May God use this blog to distribute His Way, Truth, and Life to all.
Symmetry
It’s been a while since I’ve written. There is much to share. Life has been pretty tough these last few months. I’ve seen the ups and downs of struggled ordained by Fate. Life is best understood through silence and reflection; walks between classes, running to grab lunch, sitting outside because the sun begs to embrace you, spacing out during lecture, seeing something out of the ordinary, looking into a star-speckled night sky, wherever, whatever causes a train of thoughts to come from some dark cave in the mountain of thoughts that build up in your pre-occupied mind, it’s good to let the flow run out until there is nothing but a quiet pool that holds a reflection of you. Flow of thoughts.

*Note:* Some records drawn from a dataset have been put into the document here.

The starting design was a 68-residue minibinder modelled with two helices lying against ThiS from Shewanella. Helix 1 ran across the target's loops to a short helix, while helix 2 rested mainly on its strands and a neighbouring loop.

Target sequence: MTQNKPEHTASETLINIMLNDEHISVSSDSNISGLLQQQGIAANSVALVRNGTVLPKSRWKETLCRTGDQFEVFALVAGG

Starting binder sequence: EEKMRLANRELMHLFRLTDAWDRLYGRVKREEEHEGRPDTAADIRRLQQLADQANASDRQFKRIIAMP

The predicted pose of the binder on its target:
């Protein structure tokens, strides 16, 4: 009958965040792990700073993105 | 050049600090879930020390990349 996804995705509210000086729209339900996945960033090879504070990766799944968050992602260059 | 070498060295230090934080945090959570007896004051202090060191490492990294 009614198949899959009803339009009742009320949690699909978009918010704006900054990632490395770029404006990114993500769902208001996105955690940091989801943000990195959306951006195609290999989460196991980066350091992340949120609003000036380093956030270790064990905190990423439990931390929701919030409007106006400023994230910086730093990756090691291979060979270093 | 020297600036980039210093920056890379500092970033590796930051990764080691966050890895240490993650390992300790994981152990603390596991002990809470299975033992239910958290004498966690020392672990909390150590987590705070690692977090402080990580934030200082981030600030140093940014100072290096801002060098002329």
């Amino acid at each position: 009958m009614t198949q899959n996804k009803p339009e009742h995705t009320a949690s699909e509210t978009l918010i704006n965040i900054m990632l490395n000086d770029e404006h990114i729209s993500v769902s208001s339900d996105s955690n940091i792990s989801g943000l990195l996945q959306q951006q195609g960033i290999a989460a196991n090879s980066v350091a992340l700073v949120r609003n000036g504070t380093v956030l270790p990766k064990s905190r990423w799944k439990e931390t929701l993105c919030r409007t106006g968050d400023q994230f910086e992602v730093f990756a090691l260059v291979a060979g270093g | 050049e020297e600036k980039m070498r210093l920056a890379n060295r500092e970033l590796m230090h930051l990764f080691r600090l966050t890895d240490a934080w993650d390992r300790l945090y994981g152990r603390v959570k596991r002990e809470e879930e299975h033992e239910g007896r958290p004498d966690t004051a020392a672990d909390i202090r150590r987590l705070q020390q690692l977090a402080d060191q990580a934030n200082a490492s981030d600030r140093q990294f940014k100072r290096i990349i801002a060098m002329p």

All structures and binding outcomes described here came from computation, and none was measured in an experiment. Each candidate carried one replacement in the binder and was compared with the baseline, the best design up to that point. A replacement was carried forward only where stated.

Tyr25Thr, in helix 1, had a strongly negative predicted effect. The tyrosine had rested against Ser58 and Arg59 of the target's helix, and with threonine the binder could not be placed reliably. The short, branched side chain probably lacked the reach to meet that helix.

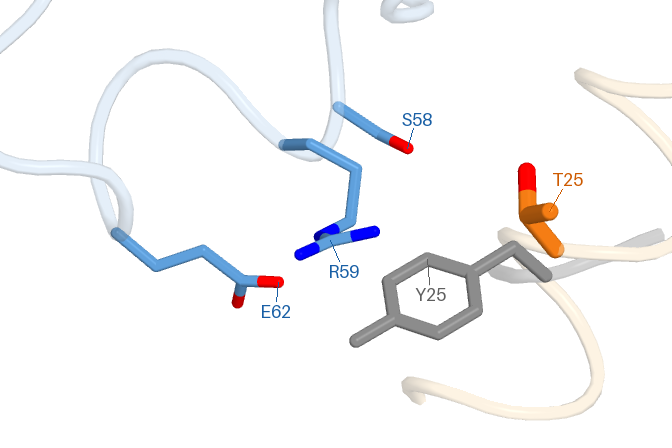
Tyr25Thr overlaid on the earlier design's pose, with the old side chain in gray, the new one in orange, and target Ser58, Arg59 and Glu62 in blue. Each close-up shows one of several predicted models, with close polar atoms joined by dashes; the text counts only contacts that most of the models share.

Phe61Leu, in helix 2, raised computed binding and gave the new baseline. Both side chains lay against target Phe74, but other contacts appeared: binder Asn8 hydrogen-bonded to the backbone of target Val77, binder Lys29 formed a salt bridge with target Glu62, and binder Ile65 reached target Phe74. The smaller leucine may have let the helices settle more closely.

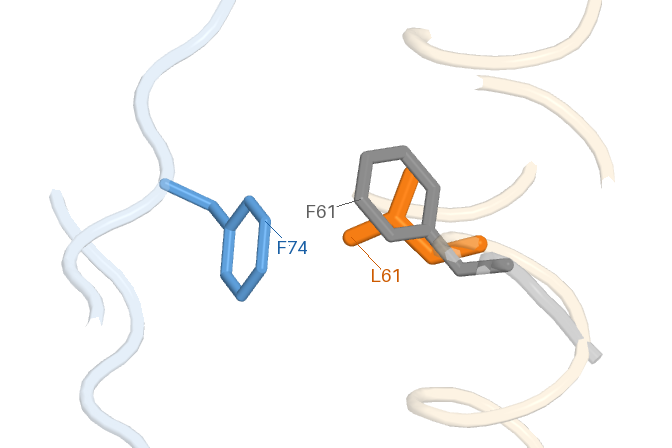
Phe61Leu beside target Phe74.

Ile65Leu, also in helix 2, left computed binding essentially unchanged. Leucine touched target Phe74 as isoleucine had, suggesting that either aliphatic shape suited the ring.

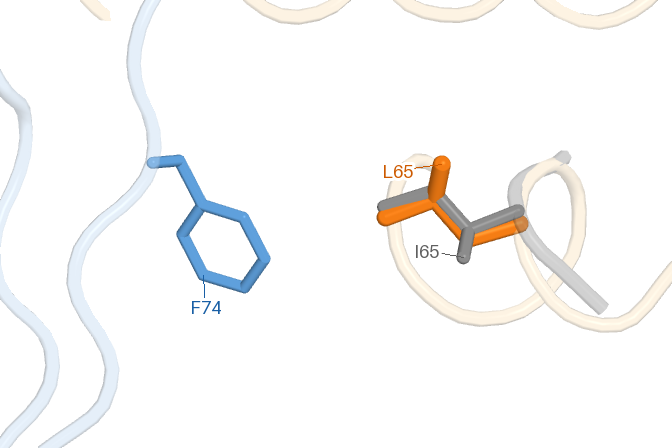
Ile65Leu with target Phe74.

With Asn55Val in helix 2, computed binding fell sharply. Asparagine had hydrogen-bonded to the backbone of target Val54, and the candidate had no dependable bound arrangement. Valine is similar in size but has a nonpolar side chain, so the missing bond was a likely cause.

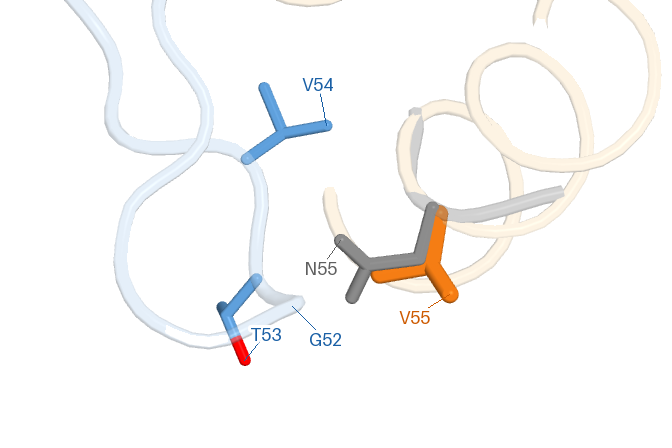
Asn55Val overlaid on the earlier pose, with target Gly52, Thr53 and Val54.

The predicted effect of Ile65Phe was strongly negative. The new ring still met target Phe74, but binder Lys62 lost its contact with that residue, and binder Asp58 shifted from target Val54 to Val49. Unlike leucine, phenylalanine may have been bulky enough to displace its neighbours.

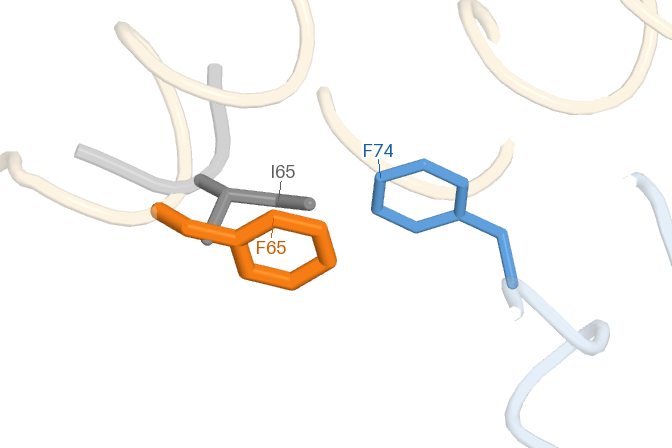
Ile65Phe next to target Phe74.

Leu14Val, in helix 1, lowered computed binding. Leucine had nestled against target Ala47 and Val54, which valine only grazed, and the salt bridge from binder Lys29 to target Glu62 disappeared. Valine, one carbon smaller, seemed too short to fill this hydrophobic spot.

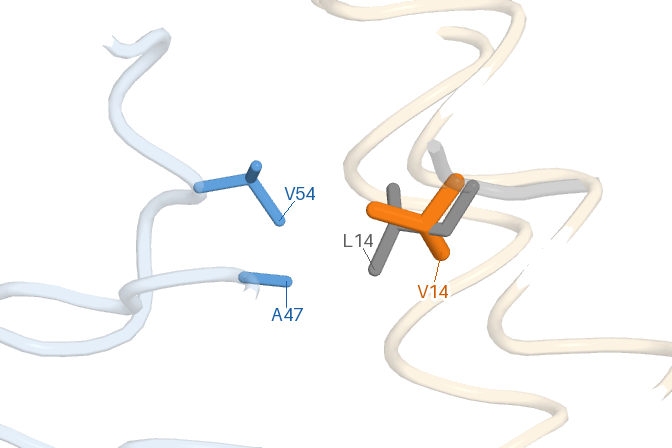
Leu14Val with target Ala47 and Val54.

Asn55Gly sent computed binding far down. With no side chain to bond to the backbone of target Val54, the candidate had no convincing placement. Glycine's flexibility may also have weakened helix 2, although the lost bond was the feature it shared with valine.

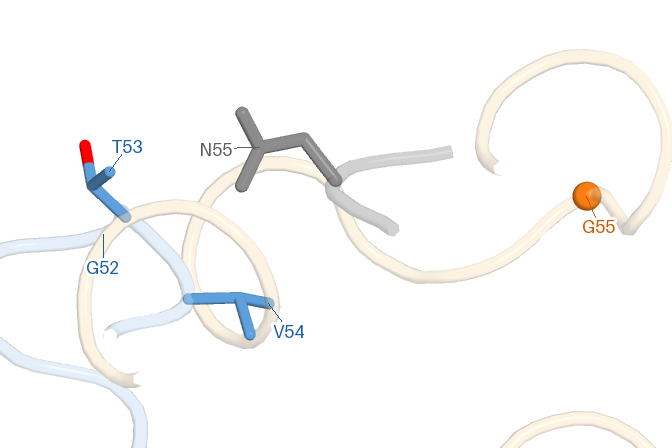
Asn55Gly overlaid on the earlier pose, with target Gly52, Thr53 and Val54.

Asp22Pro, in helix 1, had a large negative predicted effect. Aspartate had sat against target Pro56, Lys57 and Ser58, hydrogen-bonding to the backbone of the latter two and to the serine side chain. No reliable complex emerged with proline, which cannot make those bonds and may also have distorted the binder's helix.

Fear is a monster with one hand. It can only grab one person, one thought, a singularity. Many times that single object drives our actions to be unnatural. I struggle with this unnaturalness, I want to be myself under the pressure to perform, impress, woo. Guilt is this monster’s best friend. Its weight is immeasurable, it fluctuates at the slightest thought. It rides the back of fear causing immobility. Like standing in sinking sand, my spirit faints and struggles to break free. Freedom is the spark of hope, but what is freedom unless you’ve been bound? Struggling, like a ball and chain wrapped around a bloody, raw-rubbed, fleshy ankle. Heart pieces falling from my chest, I struggle to piece them back into the grand picture, but it’s a puzzle with missing pieces. I bend down to put a tiny piece in and a warm, soft, gentle hand places the missing pieces in my trembling hands. I feel rain on my back and I watch as it cleans the mess of my soul. It’s refreshing something deep inside, something locked away. The gentle hand helps me to my feet. I look up into a child-like face, simply smiling in the most beautiful way. Smiles are the most beautiful things. Wind stirs up around me and as if in a cocoon, newness emerges. Wiped clean like words on beach, confusion to peace. I know this familiar feeling, it was once locked up by failure, guilt, and shame. At the first sign of a smile creeping up on my face the lock bursts open and an old feeling becomes new. You’re there now, the gentle hand, the beautiful smile, the child-like love for fun. We care not what we do, but simply that we are together. Strolling through dancing trees, rolling breezes, and toasty sunlight. Hand in hand, realizing that hands were made for each other. We all come from similar roads, full of struggle, pain, guilt, shame. Love one another for who they are and who they are becoming. Let the past be exactly that, the past. Good-bye, past. Hello, future. How beautiful!